(Source records):

━━━━━━━━━━━━━━━━━━━━

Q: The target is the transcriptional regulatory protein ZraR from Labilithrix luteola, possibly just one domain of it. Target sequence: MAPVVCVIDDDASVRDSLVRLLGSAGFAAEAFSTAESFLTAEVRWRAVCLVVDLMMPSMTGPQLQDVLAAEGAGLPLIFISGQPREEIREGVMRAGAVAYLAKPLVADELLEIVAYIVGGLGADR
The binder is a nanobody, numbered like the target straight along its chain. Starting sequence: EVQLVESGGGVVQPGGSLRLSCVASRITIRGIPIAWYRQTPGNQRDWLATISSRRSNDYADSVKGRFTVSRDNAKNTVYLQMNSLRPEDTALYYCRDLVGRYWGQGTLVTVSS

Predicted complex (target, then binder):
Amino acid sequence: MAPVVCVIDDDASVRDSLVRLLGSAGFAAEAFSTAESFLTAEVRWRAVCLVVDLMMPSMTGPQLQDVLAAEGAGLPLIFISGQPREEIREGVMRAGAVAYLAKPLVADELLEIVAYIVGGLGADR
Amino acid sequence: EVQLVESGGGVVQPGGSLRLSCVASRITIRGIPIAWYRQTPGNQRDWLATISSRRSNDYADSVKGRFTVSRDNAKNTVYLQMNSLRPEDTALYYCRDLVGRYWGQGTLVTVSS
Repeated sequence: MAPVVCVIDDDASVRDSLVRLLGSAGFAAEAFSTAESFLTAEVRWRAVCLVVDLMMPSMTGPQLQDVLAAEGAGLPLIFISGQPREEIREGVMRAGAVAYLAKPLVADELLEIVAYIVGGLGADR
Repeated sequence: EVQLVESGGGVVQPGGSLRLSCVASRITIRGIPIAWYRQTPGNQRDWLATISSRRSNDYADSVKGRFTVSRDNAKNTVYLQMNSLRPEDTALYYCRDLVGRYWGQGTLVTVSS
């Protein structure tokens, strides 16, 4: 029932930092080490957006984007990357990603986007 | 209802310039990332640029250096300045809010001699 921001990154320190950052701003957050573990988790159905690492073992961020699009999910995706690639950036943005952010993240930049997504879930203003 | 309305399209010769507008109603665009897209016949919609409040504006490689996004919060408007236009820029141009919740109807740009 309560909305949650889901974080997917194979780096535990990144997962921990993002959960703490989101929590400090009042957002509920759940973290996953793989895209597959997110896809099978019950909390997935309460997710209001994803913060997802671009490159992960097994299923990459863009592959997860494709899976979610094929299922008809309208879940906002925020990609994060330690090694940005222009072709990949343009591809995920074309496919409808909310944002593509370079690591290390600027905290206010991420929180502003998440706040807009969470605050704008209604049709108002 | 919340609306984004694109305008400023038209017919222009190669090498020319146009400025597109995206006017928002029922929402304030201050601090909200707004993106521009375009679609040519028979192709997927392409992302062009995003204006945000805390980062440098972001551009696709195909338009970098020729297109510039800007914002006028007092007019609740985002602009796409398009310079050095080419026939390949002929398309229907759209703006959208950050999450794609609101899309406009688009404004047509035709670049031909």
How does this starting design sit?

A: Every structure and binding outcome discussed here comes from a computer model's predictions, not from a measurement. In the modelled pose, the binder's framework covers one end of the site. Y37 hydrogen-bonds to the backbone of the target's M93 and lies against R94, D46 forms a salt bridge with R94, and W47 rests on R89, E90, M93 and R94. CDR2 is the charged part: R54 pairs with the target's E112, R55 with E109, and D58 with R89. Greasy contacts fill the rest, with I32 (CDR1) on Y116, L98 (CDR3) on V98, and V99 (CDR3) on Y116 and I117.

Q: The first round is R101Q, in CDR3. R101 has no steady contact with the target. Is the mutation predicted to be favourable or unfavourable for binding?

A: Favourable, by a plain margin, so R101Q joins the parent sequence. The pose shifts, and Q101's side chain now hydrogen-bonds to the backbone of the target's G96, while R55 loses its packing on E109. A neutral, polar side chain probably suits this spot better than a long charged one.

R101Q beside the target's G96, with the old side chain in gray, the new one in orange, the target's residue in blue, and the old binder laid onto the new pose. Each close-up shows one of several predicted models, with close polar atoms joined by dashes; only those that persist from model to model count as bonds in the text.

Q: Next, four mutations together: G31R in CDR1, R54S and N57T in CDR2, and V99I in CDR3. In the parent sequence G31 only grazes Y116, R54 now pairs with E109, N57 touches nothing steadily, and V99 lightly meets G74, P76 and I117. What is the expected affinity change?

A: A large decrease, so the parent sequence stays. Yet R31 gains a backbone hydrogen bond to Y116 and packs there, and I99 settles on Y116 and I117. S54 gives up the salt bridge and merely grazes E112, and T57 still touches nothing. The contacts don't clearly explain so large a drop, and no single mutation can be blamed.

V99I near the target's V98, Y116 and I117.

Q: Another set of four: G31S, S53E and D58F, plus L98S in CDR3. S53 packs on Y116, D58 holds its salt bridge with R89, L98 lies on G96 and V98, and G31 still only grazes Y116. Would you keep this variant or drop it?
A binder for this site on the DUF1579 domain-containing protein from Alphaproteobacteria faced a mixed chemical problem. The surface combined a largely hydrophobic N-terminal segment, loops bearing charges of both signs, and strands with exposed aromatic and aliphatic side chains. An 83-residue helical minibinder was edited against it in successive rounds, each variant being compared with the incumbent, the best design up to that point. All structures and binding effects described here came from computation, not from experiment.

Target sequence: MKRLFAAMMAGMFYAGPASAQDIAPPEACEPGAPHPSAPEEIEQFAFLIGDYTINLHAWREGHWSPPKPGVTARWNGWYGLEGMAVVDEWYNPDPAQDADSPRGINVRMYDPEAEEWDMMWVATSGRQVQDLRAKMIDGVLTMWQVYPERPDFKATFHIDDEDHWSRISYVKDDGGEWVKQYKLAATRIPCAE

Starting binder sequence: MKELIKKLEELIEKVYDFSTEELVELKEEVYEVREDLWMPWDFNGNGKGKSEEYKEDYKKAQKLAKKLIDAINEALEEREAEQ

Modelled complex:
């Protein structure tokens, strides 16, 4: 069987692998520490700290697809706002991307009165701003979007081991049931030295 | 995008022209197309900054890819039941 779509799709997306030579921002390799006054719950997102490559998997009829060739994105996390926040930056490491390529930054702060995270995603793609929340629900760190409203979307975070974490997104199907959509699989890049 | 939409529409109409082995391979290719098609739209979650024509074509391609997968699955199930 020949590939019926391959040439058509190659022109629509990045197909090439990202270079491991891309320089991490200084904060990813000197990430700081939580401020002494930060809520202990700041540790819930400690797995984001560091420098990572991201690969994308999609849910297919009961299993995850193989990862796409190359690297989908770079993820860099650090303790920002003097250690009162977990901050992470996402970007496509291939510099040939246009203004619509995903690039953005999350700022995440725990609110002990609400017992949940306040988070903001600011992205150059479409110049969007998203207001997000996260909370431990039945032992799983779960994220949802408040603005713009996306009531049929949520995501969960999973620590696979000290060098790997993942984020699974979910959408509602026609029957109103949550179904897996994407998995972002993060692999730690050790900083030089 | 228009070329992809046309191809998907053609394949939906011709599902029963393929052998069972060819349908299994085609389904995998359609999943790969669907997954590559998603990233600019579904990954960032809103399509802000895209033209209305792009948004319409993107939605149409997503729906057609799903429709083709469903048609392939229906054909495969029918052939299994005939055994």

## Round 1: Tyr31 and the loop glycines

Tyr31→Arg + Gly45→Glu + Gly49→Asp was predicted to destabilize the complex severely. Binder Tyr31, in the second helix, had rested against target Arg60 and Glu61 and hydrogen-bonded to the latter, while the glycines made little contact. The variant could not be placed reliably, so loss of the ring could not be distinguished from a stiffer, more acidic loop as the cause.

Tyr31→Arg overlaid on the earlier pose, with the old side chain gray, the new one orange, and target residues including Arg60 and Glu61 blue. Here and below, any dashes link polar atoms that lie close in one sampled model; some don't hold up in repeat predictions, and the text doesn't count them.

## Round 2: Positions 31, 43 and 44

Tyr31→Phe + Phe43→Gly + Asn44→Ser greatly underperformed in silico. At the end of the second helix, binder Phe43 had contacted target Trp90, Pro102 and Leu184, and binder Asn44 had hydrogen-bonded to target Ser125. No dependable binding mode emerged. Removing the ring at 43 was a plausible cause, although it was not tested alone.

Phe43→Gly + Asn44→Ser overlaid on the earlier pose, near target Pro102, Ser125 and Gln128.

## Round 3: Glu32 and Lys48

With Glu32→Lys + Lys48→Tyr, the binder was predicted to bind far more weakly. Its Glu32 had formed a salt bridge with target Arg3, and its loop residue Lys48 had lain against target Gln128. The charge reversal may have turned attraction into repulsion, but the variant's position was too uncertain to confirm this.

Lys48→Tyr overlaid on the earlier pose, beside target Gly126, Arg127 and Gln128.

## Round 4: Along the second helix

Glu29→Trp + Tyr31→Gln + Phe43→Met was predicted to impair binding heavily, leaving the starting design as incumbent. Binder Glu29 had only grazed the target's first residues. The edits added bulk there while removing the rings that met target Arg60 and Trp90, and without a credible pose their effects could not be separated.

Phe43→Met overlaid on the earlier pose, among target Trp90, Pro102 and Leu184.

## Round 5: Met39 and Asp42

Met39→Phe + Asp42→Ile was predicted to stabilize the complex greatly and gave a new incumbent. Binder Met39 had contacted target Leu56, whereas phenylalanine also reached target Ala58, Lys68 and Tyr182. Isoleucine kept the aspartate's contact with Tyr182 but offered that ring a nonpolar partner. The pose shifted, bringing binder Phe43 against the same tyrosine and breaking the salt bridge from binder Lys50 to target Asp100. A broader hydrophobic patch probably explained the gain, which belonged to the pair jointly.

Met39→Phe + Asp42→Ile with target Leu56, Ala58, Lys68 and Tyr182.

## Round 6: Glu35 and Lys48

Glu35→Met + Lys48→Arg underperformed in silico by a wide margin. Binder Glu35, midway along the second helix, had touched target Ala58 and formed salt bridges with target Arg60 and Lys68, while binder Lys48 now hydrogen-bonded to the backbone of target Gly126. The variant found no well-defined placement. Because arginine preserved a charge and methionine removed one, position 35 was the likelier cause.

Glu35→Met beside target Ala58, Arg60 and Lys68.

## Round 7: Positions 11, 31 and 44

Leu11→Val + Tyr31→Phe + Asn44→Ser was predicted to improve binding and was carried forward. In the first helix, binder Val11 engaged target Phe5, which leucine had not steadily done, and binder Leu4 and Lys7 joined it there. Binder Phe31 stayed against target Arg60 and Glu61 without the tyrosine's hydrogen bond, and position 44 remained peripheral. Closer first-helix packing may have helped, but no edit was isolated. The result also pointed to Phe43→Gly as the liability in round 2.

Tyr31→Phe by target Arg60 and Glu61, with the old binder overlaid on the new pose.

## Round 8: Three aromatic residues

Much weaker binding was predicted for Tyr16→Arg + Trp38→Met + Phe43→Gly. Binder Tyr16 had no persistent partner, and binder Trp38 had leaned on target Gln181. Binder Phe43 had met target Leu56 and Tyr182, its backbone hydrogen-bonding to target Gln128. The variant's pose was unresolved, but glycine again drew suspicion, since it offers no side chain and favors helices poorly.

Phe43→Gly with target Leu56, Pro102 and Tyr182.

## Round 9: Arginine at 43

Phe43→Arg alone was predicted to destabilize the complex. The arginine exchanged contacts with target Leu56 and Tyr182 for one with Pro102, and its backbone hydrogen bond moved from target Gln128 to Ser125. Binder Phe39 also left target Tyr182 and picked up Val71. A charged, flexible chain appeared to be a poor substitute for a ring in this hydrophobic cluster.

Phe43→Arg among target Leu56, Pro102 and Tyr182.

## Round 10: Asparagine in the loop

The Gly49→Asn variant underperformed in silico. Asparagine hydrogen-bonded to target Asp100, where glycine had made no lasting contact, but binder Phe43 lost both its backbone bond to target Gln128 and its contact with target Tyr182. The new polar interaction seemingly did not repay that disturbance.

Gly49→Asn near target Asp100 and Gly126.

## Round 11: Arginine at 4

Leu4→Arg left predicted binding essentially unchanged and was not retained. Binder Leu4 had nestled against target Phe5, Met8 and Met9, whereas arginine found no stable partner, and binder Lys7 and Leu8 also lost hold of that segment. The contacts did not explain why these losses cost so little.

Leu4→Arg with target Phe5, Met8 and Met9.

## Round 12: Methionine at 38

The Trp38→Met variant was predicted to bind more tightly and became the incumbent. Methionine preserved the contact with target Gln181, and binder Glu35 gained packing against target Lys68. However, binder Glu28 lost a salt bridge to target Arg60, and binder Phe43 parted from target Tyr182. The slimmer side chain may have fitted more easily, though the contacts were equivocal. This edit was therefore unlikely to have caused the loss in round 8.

━━━━━━━━━━━━━━━━━━━━

(Exercise objective): Go through the records above and copy each line where "complex" is found.

(Solution to the problem):
Predicted complex (target, then binder):
Modelled complex:
Tyr31→Arg + Gly45→Glu + Gly49→Asp was predicted to destabilize the complex severely. Binder Tyr31, in the second helix, had rested against target Arg60 and Glu61 and hydrogen-bonded to the latter, while the glycines made little contact. The variant could not be placed reliably, so loss of the ring could not be distinguished from a stiffer, more acidic loop as the cause.
Met39→Phe + Asp42→Ile was predicted to stabilize the complex greatly and gave a new incumbent. Binder Met39 had contacted target Leu56, whereas phenylalanine also reached target Ala58, Lys68 and Tyr182. Isoleucine kept the aspartate's contact with Tyr182 but offered that ring a nonpolar partner. The pose shifted, bringing binder Phe43 against the same tyrosine and breaking the salt bridge from binder Lys50 to target Asp100. A broader hydrophobic patch probably explained the gain, which belonged to the pair jointly.
Phe43→Arg alone was predicted to destabilize the complex. The arginine exchanged contacts with target Leu56 and Tyr182 for one with Pro102, and its backbone hydrogen bond moved from target Gln128 to Ser125. Binder Phe39 also left target Tyr182 and picked up Val71. A charged, flexible chain appeared to be a poor substitute for a ring in this hydrophobic cluster.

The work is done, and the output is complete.